Extracted data entries
....

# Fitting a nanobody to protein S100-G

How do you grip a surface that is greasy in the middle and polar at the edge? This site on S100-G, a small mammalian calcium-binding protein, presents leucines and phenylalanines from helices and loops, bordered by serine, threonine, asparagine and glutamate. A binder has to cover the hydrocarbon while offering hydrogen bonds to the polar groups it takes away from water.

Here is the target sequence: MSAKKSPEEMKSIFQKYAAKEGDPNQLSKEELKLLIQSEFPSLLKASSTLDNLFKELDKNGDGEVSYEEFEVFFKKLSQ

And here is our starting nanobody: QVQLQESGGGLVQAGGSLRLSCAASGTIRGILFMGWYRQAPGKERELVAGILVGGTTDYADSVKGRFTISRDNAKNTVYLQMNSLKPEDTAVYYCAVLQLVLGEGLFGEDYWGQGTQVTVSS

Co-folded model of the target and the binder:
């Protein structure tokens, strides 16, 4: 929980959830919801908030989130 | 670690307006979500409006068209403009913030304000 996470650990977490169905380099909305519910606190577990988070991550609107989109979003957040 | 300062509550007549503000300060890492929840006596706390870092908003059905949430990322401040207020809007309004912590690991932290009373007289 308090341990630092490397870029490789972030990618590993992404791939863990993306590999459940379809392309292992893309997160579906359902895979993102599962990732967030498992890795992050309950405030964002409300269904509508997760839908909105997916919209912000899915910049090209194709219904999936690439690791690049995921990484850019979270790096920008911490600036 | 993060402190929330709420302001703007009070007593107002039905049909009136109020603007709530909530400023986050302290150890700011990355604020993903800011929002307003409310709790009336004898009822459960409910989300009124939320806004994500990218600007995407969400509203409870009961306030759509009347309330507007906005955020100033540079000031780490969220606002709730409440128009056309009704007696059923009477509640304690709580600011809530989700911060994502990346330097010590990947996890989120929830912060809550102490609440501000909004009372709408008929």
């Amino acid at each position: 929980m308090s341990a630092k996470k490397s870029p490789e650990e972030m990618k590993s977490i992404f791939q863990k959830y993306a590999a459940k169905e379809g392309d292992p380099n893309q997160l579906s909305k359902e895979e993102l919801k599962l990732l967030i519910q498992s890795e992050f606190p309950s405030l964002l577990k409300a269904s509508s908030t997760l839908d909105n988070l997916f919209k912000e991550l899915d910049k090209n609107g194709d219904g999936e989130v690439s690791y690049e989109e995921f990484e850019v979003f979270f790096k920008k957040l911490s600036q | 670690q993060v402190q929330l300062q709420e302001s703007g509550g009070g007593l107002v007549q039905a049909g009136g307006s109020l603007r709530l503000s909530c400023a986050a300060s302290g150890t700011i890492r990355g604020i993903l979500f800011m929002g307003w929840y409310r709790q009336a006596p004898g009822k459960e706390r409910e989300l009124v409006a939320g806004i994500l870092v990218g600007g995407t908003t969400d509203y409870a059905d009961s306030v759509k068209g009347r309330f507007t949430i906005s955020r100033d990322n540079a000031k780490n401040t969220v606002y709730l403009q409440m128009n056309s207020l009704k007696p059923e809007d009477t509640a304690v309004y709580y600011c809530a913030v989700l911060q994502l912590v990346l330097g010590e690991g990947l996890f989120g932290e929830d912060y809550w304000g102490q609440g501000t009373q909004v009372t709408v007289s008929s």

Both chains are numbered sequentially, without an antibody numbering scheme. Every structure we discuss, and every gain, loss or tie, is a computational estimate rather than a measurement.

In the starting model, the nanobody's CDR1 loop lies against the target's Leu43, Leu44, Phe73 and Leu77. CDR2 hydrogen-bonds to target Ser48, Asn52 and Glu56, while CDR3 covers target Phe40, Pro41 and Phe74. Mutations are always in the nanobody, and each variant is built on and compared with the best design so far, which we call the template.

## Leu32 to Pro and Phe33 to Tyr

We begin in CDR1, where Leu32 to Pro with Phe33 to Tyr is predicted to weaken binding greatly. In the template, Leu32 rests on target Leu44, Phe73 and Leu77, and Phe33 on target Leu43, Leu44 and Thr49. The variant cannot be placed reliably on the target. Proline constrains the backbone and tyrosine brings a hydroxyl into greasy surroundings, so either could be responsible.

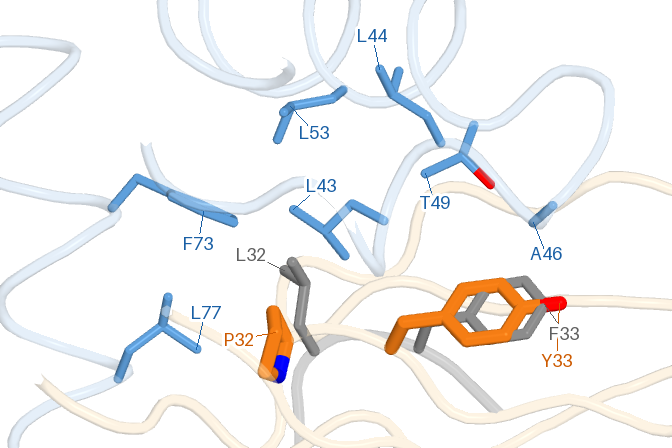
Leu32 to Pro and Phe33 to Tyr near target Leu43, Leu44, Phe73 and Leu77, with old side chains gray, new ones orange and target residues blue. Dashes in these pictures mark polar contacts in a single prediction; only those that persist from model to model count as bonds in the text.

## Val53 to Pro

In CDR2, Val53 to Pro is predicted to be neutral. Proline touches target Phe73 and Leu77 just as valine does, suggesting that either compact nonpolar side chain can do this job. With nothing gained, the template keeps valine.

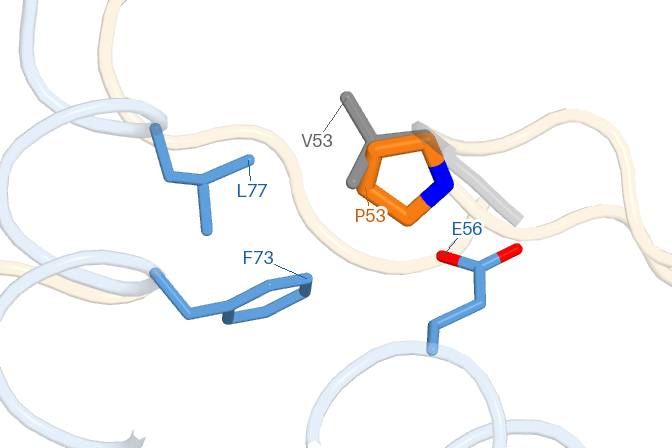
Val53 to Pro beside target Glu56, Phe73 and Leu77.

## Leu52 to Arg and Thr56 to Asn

....

▸ **The problem**
Your reply should consist of a single number, the count of lines in the records above that contain the string "variant".

▸ **Answer to this exercise**
2